ただ阪神電鉄は阪神間の北側に聳えている国立公園・六甲山系に広大な土地を保有している。この含み益活用は決して目先の効いたものではなく、バブルにもまみれなかった。阪神電鉄は泥臭いというのか、抵抗した形跡もないまま村上に完敗した。もたもたしているというのか、それが阪神らしい企業風土だが、その良さも確かにあった。

関西地域に存在する大手私鉄(近鉄・阪急・阪神・南海・京阪)は一つの地域に密集する電鉄数としては世界一と言われた。その中で、地価の高い阪神間の資産もあり最も歴史のある阪神電鉄職員は戦前はこれ等の私鉄の中で最高に良い給料を貰っていた。だから、阪急の帽子を被り南海の制服を着て阪神のサラリーを貰うのが最高と言われていた。
阪急電鉄は、短い路線の宝塚線などの急行は鈍行のため「ケチ急」とか「半急」ではないかと皮肉を言われたが、京都・神戸の本線は快適な特急もあるなど抜け目がない。

よく言えばおっとりした阪神、ぱっとしない株価は2300円程度と多年に亘り低迷していた。私も過去50年間、阪急電鉄山手の雲雀丘に住んでおりながら、この阪神株を安いな、買うかな、だが魅力がないな、といつも心が動いては買うことをしなかった一人である。

私の友人は先代からの大株主、また一人は関連企業トップだが我々はその泥臭いが、ひっそりと持ち場を守り伝統を守って生きてきた堅実老舗阪神を愛してきた。地元ではそれなりに愛着を持たれた会社である。

そのような阪神グループに金権主義の村上が目をつけたのは金だけの目的では正解であり脱帽する。然しドングリ眼村上は市場経済のやり方でこの伝来の企業をぶっ壊してしまった。
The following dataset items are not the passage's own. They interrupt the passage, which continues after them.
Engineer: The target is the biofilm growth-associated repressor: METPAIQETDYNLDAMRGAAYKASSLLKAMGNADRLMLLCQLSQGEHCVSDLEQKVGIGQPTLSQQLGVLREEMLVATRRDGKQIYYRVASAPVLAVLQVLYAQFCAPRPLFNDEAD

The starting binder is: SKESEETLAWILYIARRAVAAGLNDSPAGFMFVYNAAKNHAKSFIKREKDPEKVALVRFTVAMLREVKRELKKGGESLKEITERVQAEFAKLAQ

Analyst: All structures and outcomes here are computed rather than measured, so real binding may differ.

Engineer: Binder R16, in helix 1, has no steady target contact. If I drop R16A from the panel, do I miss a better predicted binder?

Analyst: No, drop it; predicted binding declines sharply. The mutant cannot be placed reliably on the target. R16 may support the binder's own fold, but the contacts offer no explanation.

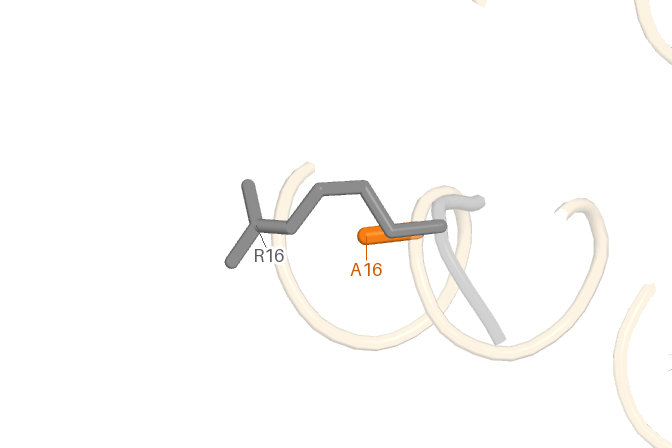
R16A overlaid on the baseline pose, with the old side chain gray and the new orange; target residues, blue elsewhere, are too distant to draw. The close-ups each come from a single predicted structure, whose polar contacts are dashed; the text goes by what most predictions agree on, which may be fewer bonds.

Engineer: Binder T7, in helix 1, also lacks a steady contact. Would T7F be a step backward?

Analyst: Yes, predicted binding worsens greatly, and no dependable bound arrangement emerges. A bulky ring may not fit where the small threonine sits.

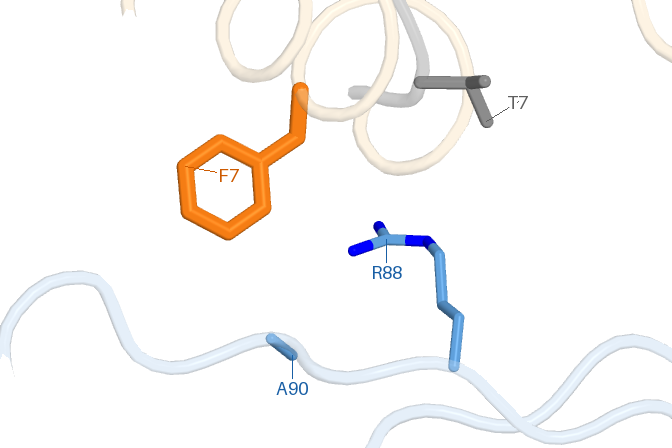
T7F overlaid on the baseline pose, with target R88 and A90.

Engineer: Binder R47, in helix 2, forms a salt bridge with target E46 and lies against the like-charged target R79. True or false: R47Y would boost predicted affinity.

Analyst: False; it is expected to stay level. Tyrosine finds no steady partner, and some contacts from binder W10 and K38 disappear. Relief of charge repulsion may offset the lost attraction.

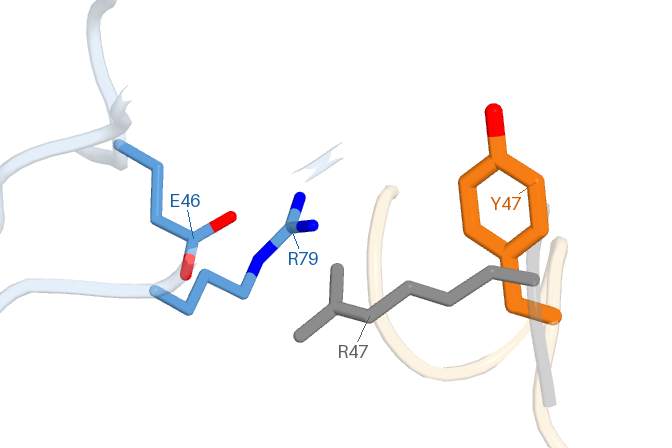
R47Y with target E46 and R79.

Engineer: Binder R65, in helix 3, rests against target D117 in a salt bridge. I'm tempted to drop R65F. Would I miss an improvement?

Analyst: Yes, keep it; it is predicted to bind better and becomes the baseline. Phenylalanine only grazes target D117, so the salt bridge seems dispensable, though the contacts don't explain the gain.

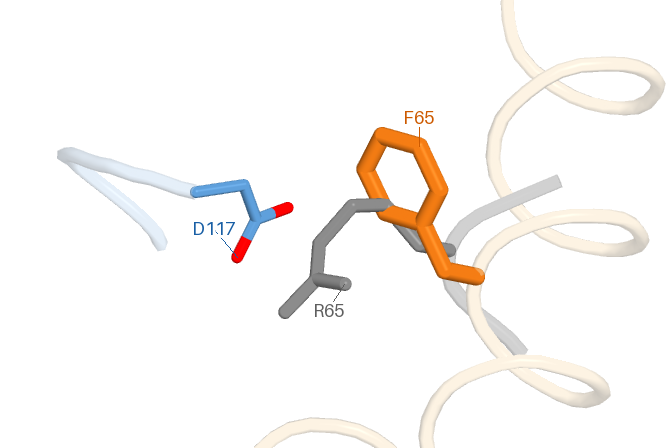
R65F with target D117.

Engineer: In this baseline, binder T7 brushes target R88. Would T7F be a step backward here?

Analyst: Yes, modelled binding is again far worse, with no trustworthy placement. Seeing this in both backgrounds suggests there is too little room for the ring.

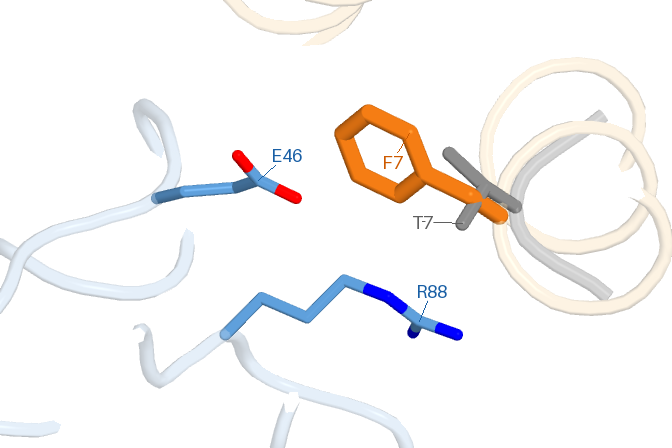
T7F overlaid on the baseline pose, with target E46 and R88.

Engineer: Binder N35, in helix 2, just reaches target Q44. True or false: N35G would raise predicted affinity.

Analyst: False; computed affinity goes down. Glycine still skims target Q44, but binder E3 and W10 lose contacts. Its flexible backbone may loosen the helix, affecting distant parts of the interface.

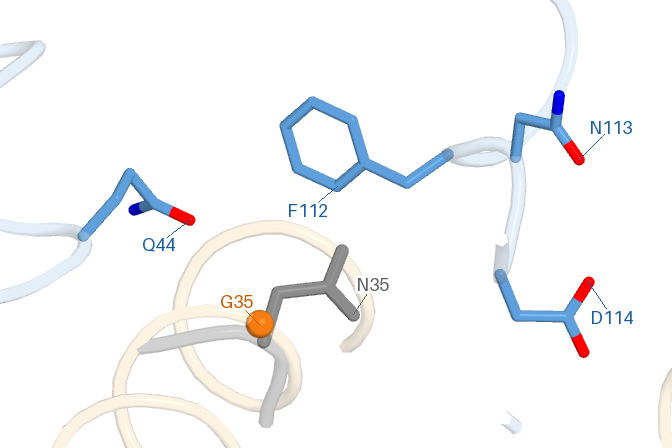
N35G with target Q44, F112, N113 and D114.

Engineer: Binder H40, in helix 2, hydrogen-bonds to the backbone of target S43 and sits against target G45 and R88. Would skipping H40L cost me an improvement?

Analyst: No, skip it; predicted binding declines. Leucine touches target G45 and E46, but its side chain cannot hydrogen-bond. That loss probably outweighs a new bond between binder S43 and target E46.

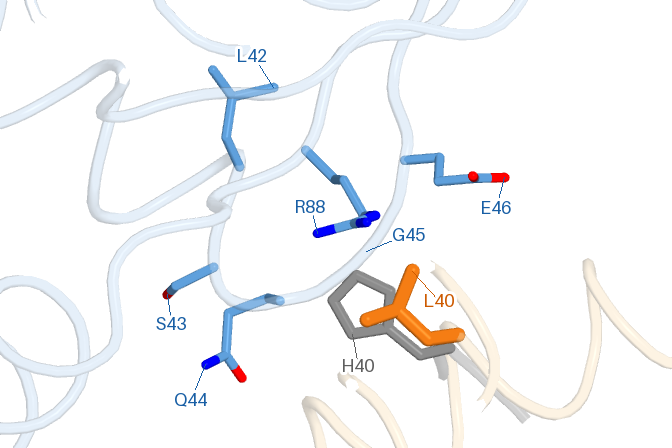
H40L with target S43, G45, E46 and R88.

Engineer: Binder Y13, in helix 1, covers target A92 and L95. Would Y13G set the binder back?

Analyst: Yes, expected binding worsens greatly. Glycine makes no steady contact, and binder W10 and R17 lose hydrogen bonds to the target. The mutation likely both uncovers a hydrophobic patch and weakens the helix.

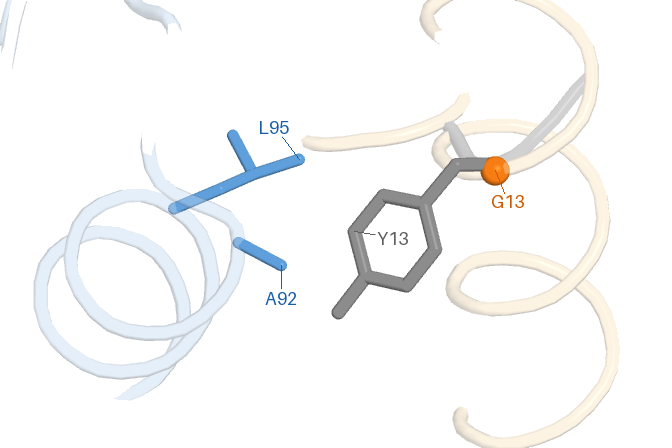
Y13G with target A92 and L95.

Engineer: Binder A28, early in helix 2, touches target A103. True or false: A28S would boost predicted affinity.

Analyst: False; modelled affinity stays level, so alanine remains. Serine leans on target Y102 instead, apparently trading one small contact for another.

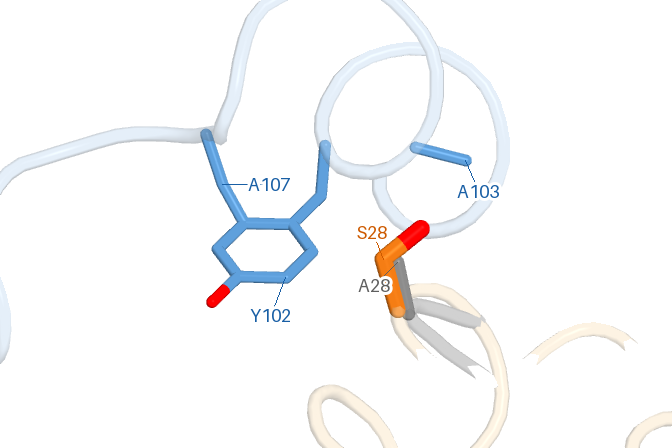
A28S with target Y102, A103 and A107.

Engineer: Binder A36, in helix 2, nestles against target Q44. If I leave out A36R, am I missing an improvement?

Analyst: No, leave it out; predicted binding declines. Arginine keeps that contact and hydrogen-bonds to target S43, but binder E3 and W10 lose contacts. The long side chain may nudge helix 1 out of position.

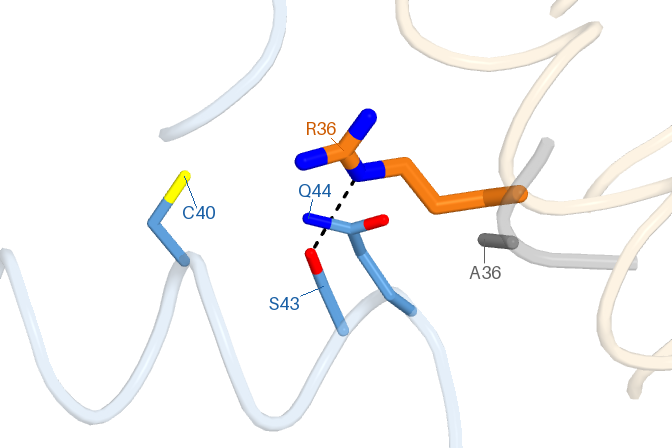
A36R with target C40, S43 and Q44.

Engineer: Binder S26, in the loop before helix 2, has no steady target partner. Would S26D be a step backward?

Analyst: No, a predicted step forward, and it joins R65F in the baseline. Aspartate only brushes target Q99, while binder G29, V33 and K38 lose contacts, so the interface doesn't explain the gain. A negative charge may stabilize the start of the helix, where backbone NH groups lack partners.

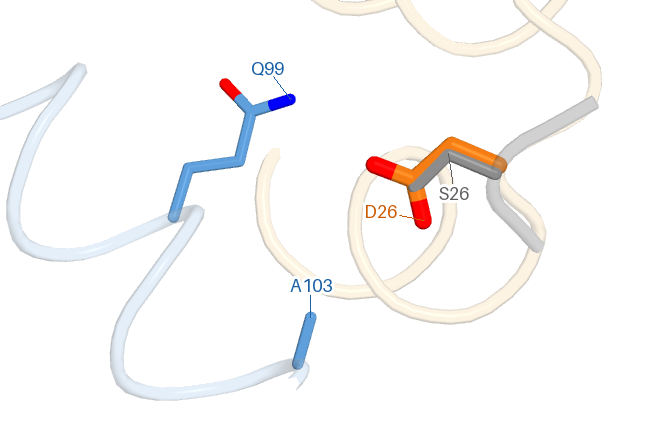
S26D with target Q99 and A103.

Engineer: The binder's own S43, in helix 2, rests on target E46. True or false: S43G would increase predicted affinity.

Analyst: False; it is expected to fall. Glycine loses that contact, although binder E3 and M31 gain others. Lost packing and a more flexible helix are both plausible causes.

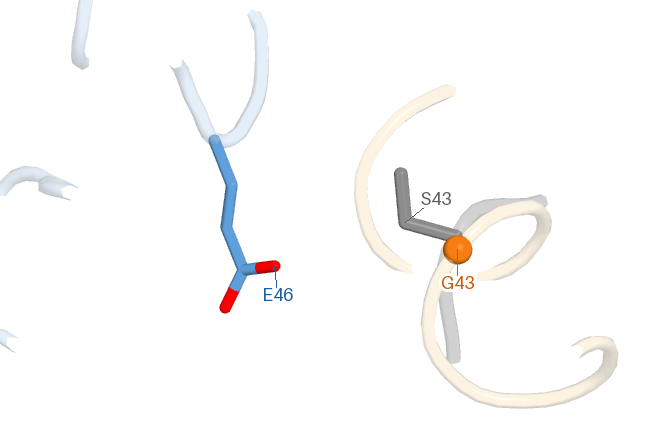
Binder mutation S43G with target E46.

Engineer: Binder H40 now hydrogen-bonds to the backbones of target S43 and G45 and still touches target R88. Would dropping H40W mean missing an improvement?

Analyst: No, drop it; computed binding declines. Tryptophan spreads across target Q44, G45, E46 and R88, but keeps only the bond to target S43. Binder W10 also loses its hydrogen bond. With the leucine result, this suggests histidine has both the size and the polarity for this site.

それなりに維持してきた伝来の企業職員気質、阪神電鉄とか阪神デパートの庶民的な気楽さ、その中から発生した阪神タイガーズファン、六甲降ろしの応援歌の発生した風土の阪神電鉄だが、日本人の心の中に米国式経済で、ギョロメ村上が利益だけの目的で手を突っ込み破壊してしまった。こんな手法の経済では日本全体、日本の企業風土、日本人らしい感性、伝統情緒がマネーで壊されてしまう。こんな経済は御免蒙りたい。